Don't believe me? Here's an important bit of verbiage taken directly from the Perth Mint website: https://www.perthmint.com/storage/help/faq-storage-options.html#what-is-unallocated-storage
So if push comes to shove and there's no metal for immediate conversion and delivery, at least the Perth Mint has the implied "Government Guarantee" to fall back upon when settling you in cash.
However, that's not necessarily the case with other unallocated programs. See this from Kitco in Canada: https://online.kitco.com/faq/kitco-pool-accounts
And again, there's nothing illegal about what's taking place here. These dealers have their terms, and their clients agree to them. The dealer makes money on the fractional reserve system, and the client seems to benefit from the lower storage and insurance costs.
This is no different from your local fiat bank. You may hold $100,000 in your savings account rather than stuffing the cash under your mattress. But if you show up one day demanding a withdrawal of your funds, the bank will very likely explain to you that they don't have your $100,000 just simply sitting in their vault. Instead, it has been loaned out and invested on behalf of the bank. You agreed to this when you opened the account.

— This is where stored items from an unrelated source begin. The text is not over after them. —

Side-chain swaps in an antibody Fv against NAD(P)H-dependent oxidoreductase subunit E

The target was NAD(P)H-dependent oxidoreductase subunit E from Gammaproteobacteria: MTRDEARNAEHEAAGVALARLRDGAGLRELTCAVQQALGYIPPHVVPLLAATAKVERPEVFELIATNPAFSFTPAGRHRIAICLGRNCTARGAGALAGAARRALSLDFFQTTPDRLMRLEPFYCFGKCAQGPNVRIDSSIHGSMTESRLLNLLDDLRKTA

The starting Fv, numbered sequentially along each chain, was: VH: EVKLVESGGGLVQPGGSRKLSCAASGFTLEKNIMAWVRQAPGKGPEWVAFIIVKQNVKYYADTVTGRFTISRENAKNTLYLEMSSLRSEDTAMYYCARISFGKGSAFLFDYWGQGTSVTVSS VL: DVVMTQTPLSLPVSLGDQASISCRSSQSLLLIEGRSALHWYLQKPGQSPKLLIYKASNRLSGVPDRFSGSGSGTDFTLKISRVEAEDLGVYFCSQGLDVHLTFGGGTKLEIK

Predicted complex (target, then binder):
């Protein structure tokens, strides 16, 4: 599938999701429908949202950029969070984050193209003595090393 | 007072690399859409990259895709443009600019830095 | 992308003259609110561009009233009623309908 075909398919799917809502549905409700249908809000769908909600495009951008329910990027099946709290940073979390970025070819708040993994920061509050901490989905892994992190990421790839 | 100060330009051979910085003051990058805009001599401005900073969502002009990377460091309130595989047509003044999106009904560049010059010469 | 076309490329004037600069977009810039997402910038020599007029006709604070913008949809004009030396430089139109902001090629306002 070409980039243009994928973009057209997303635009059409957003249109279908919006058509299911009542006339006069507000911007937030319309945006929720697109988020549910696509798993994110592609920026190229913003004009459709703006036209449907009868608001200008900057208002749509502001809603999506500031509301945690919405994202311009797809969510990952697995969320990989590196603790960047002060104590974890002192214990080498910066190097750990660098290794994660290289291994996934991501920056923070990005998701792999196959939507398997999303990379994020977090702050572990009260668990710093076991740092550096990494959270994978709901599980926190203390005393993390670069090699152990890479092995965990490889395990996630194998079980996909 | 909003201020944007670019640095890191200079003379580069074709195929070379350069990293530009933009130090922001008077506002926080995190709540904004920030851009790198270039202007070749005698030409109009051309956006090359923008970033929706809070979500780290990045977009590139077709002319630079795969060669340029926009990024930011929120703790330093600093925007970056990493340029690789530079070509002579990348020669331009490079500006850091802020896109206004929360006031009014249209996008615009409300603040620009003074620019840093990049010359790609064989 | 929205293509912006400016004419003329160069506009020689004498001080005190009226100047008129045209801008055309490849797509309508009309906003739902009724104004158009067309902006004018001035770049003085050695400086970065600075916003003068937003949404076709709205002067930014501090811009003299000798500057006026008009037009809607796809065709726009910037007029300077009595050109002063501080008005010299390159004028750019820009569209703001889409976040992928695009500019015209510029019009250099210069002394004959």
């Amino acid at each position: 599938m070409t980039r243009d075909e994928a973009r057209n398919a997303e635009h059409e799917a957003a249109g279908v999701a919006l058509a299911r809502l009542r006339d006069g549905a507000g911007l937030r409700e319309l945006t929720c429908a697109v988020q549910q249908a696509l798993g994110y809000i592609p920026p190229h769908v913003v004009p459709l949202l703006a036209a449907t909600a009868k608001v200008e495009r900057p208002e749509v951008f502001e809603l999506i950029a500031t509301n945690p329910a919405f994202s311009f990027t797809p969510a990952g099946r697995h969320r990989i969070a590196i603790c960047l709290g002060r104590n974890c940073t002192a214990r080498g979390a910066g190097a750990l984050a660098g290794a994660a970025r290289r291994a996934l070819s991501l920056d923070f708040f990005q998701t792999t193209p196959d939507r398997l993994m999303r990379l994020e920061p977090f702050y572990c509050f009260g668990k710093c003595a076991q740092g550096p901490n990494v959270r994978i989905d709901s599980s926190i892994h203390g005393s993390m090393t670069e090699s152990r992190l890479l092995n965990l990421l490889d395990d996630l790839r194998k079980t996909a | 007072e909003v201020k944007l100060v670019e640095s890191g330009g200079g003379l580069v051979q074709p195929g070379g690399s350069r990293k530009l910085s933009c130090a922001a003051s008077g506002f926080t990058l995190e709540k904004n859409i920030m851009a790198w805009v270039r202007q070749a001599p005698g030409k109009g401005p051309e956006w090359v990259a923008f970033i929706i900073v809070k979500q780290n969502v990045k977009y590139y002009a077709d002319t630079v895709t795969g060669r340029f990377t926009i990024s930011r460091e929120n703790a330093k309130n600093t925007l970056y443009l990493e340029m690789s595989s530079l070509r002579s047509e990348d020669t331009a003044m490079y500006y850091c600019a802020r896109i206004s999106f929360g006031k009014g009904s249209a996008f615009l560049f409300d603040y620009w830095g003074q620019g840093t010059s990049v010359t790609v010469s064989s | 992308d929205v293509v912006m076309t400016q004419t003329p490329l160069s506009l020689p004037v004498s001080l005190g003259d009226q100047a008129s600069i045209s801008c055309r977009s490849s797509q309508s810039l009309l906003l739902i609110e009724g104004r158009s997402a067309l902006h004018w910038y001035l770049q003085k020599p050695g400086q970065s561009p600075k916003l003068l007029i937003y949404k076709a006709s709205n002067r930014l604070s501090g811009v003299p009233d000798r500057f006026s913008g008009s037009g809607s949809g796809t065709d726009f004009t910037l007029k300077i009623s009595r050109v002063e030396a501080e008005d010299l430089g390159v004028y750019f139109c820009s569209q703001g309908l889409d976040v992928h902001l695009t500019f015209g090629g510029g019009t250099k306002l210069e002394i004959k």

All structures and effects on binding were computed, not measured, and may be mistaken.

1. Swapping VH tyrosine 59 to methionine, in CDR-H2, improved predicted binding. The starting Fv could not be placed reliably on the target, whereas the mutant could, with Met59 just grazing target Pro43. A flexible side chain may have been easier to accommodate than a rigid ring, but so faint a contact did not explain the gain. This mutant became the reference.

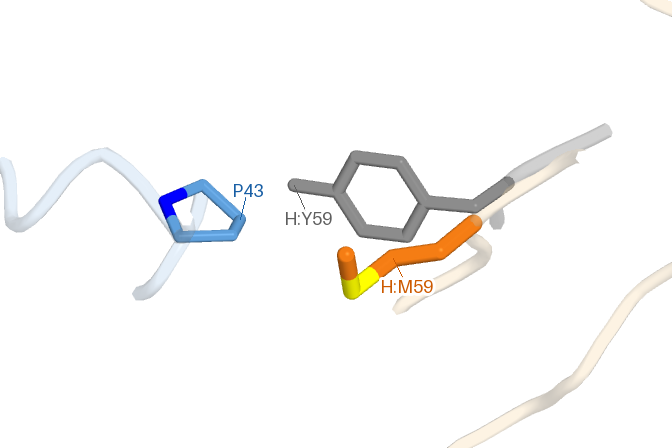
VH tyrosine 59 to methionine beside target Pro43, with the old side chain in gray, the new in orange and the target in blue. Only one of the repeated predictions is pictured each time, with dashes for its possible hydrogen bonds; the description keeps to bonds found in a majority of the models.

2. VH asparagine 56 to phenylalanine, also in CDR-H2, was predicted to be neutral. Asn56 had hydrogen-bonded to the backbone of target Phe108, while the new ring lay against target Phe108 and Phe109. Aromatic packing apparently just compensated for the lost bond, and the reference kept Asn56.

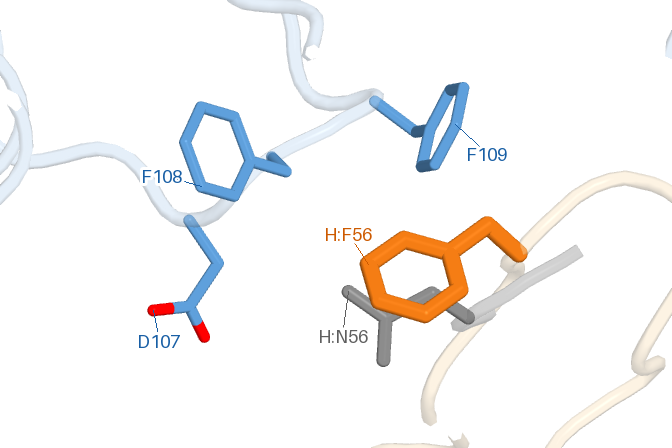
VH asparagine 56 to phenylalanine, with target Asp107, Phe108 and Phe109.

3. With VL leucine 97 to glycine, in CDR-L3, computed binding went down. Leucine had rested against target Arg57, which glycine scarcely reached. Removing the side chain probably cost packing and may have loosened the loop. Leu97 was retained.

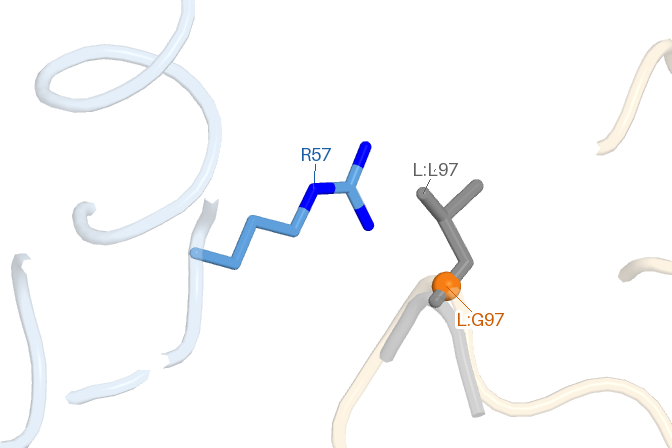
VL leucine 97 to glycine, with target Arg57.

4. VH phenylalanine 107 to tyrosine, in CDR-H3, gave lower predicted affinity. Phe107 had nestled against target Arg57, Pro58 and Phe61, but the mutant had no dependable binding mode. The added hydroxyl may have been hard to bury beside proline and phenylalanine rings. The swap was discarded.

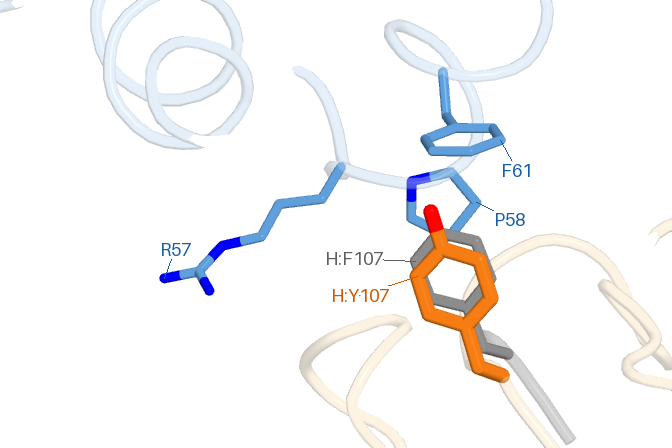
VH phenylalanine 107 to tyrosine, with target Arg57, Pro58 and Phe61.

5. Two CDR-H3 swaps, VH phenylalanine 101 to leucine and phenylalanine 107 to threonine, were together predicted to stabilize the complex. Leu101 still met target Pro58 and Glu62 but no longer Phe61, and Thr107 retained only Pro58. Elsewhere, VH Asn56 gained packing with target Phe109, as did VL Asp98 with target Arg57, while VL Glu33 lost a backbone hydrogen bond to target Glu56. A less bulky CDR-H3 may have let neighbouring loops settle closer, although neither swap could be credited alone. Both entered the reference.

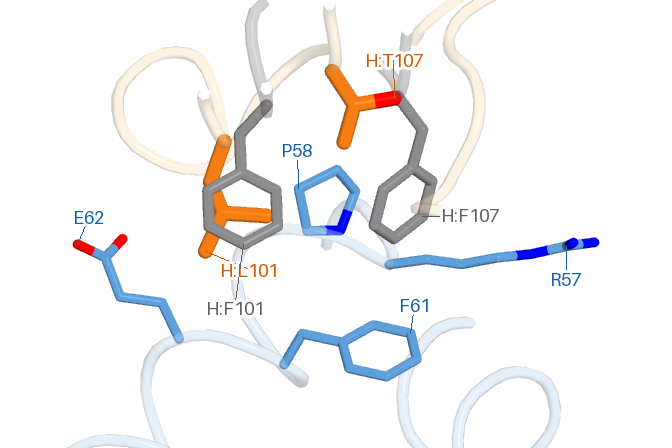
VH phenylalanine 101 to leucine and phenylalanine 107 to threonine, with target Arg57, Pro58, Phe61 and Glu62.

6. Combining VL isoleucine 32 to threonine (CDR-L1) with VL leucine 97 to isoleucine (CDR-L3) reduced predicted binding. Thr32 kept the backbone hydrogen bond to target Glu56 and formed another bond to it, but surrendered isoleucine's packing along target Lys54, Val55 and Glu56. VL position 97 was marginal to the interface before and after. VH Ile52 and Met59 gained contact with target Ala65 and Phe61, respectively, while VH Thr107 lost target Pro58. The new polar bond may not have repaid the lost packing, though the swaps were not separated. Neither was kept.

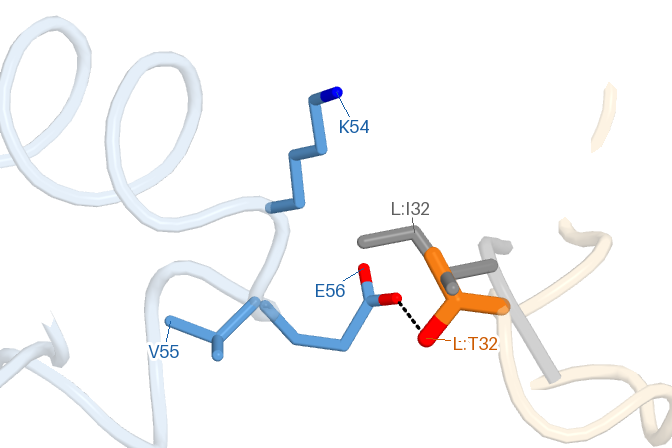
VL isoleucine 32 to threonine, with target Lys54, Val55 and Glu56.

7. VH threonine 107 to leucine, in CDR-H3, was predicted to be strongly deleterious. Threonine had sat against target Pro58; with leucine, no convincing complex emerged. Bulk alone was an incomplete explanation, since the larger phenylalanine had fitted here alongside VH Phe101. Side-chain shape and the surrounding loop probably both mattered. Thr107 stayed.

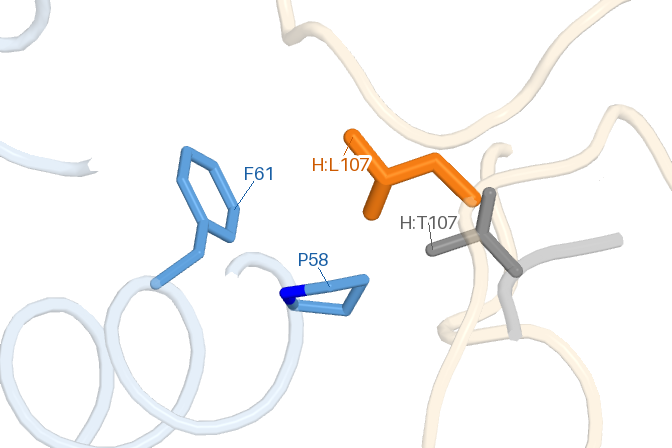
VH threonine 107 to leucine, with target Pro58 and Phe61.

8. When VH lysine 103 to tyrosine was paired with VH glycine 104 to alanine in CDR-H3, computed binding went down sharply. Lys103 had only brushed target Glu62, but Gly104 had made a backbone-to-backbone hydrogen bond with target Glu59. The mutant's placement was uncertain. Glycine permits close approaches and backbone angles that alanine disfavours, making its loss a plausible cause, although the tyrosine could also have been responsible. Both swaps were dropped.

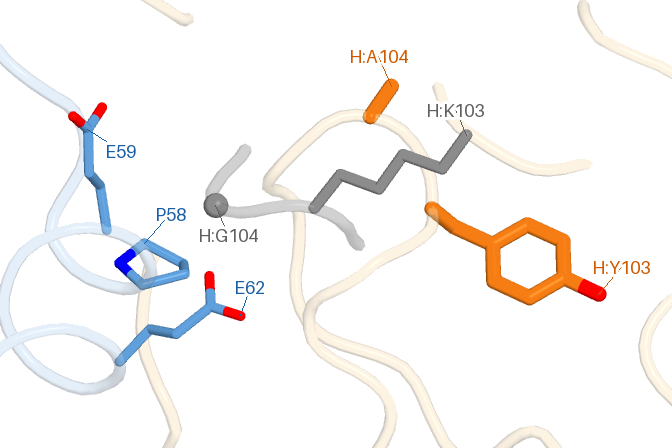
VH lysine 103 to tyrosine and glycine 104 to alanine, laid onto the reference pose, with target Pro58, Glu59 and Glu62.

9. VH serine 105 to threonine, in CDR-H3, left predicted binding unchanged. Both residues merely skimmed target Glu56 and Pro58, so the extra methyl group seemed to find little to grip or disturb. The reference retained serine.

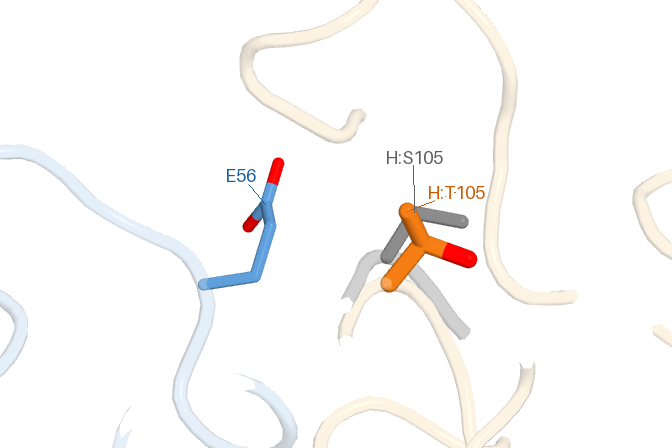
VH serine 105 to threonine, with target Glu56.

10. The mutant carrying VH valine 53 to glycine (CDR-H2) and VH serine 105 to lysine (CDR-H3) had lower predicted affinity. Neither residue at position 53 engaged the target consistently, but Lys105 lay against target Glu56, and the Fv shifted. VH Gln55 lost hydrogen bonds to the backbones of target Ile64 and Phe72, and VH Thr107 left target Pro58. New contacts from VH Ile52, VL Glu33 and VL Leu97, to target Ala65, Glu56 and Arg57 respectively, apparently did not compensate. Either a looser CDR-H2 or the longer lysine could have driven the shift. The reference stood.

If you give the bank a few days, they'll no doubt get you your cash. However, what happens if a large percentage of your bank's customers all appear at the same time and make the same withdrawal requests as you? Here's where it gets complicated. Who gets their cash out first? The first in line or those with the largest balances? And what happens if so many bank customers show up at once that the withdrawal demands overwhelm the bank's current liquidity?
Back in the day, this was called a "bank run". In 2021, a similar event at a bullion dealer might be called a "metal run" or something catchier. Regardless, this is always your risk if you participate in any sort of fractional reserve system.
So in closing, you MUST ask yourself why you purchased precious metal in the first place. Was it to diversify and protect your portfolio while at the same time removing all elements of counter-party risk? That's the most frequent answer given by precious metal investors who demanded immediate physical delivery and/or allocated storage of their metal, and it's most likely your answer too.
However, if the paragraph above correctly describes the goal of your precious metal investment, understand that you have not accomplished anything by holding unallocated metal. All you've obtained is exposure to price, and you've opened yourself up to the default risk of your counter-party dealer. Which is fine...until it isn't.
In the end, precious metal investors should demand physical precious metal only—fully allocated and with clear title. The old adage is: if you don't hold it, you don't own it. When it comes to precious metals, no truer words have ever been spoken.